Leave out the pictures. Return every record otherwise untouched.

[Records from a data source]
>>>

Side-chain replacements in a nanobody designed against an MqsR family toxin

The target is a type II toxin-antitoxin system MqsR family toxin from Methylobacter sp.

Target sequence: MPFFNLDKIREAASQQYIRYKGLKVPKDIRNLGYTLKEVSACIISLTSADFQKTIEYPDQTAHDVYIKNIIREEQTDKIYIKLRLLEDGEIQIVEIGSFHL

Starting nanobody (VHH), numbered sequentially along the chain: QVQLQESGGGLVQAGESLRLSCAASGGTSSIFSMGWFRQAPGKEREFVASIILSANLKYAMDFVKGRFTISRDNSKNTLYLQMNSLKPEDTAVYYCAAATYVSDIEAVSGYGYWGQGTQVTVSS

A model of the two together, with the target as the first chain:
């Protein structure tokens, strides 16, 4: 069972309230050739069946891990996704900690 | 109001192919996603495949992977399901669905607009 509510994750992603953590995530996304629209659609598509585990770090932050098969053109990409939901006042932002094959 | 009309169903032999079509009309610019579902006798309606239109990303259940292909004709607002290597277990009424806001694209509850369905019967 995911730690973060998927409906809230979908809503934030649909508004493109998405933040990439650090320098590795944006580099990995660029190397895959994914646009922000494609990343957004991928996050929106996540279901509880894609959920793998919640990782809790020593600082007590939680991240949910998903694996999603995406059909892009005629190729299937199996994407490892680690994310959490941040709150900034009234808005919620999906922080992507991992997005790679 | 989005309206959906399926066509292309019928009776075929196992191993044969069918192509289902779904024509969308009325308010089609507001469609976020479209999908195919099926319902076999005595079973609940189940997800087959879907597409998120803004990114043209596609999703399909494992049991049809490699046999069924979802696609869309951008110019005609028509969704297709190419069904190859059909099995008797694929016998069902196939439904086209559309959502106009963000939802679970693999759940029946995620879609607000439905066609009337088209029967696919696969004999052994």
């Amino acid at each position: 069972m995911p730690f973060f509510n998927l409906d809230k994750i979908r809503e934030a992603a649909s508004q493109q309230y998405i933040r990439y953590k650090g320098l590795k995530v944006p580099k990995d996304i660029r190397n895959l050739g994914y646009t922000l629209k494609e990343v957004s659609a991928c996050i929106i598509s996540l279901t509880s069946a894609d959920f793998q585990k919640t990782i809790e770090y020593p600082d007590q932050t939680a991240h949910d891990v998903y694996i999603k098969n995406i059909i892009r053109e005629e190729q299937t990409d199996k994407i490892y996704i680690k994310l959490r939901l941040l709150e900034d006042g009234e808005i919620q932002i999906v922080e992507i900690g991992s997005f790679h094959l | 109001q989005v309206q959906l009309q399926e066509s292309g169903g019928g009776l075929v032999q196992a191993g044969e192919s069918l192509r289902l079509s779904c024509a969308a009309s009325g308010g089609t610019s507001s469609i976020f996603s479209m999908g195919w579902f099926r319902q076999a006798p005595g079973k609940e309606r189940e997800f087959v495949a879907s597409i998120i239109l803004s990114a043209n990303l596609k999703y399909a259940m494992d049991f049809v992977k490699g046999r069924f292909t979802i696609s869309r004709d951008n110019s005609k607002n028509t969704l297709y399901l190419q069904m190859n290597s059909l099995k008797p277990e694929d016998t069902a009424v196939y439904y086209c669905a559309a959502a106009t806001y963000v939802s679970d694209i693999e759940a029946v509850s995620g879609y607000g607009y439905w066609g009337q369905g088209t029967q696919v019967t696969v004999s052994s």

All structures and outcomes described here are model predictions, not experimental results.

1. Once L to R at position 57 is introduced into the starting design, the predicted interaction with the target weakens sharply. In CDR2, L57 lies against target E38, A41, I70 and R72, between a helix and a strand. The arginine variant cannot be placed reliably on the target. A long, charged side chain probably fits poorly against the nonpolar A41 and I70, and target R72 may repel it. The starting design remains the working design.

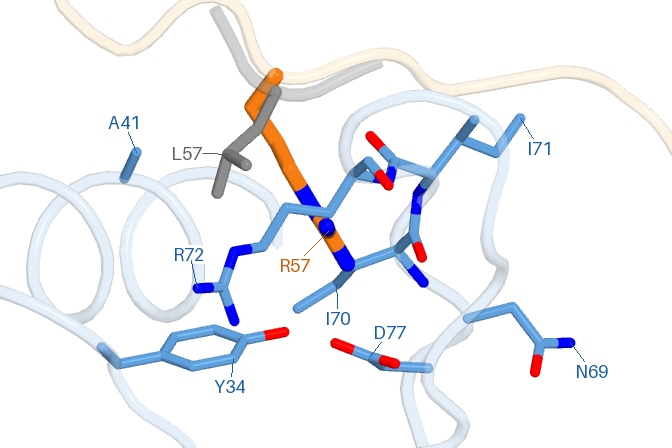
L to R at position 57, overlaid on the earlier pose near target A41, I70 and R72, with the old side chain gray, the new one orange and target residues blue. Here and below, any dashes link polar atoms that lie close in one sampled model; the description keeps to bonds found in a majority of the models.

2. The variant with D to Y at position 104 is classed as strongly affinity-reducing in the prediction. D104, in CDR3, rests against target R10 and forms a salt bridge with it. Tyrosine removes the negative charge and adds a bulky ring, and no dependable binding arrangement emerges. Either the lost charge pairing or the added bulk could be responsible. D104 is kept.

<<<

== SOLUTION ==
Side-chain replacements in a nanobody designed against an MqsR family toxin

The target is a type II toxin-antitoxin system MqsR family toxin from Methylobacter sp.

Target sequence: MPFFNLDKIREAASQQYIRYKGLKVPKDIRNLGYTLKEVSACIISLTSADFQKTIEYPDQTAHDVYIKNIIREEQTDKIYIKLRLLEDGEIQIVEIGSFHL

Starting nanobody (VHH), numbered sequentially along the chain: QVQLQESGGGLVQAGESLRLSCAASGGTSSIFSMGWFRQAPGKEREFVASIILSANLKYAMDFVKGRFTISRDNSKNTLYLQMNSLKPEDTAVYYCAAATYVSDIEAVSGYGYWGQGTQVTVSS

A model of the two together, with the target as the first chain:
């Protein structure tokens, strides 16, 4: 069972309230050739069946891990996704900690 | 109001192919996603495949992977399901669905607009 509510994750992603953590995530996304629209659609598509585990770090932050098969053109990409939901006042932002094959 | 009309169903032999079509009309610019579902006798309606239109990303259940292909004709607002290597277990009424806001694209509850369905019967 995911730690973060998927409906809230979908809503934030649909508004493109998405933040990439650090320098590795944006580099990995660029190397895959994914646009922000494609990343957004991928996050929106996540279901509880894609959920793998919640990782809790020593600082007590939680991240949910998903694996999603995406059909892009005629190729299937199996994407490892680690994310959490941040709150900034009234808005919620999906922080992507991992997005790679 | 989005309206959906399926066509292309019928009776075929196992191993044969069918192509289902779904024509969308009325308010089609507001469609976020479209999908195919099926319902076999005595079973609940189940997800087959879907597409998120803004990114043209596609999703399909494992049991049809490699046999069924979802696609869309951008110019005609028509969704297709190419069904190859059909099995008797694929016998069902196939439904086209559309959502106009963000939802679970693999759940029946995620879609607000439905066609009337088209029967696919696969004999052994």
């Amino acid at each position: 069972m995911p730690f973060f509510n998927l409906d809230k994750i979908r809503e934030a992603a649909s508004q493109q309230y998405i933040r990439y953590k650090g320098l590795k995530v944006p580099k990995d996304i660029r190397n895959l050739g994914y646009t922000l629209k494609e990343v957004s659609a991928c996050i929106i598509s996540l279901t509880s069946a894609d959920f793998q585990k919640t990782i809790e770090y020593p600082d007590q932050t939680a991240h949910d891990v998903y694996i999603k098969n995406i059909i892009r053109e005629e190729q299937t990409d199996k994407i490892y996704i680690k994310l959490r939901l941040l709150e900034d006042g009234e808005i919620q932002i999906v922080e992507i900690g991992s997005f790679h094959l | 109001q989005v309206q959906l009309q399926e066509s292309g169903g019928g009776l075929v032999q196992a191993g044969e192919s069918l192509r289902l079509s779904c024509a969308a009309s009325g308010g089609t610019s507001s469609i976020f996603s479209m999908g195919w579902f099926r319902q076999a006798p005595g079973k609940e309606r189940e997800f087959v495949a879907s597409i998120i239109l803004s990114a043209n990303l596609k999703y399909a259940m494992d049991f049809v992977k490699g046999r069924f292909t979802i696609s869309r004709d951008n110019s005609k607002n028509t969704l297709y399901l190419q069904m190859n290597s059909l099995k008797p277990e694929d016998t069902a009424v196939y439904y086209c669905a559309a959502a106009t806001y963000v939802s679970d694209i693999e759940a029946v509850s995620g879609y607000g607009y439905w066609g009337q369905g088209t029967q696919v019967t696969v004999s052994s």

All structures and outcomes described here are model predictions, not experimental results.

1. Once L to R at position 57 is introduced into the starting design, the predicted interaction with the target weakens sharply. In CDR2, L57 lies against target E38, A41, I70 and R72, between a helix and a strand. The arginine variant cannot be placed reliably on the target. A long, charged side chain probably fits poorly against the nonpolar A41 and I70, and target R72 may repel it. The starting design remains the working design.

L to R at position 57, overlaid on the earlier pose near target A41, I70 and R72, with the old side chain gray, the new one orange and target residues blue. Here and below, any dashes link polar atoms that lie close in one sampled model; the description keeps to bonds found in a majority of the models.

2. The variant with D to Y at position 104 is classed as strongly affinity-reducing in the prediction. D104, in CDR3, rests against target R10 and forms a salt bridge with it. Tyrosine removes the negative charge and adds a bulky ring, and no dependable binding arrangement emerges. Either the lost charge pairing or the added bulk could be responsible. D104 is kept.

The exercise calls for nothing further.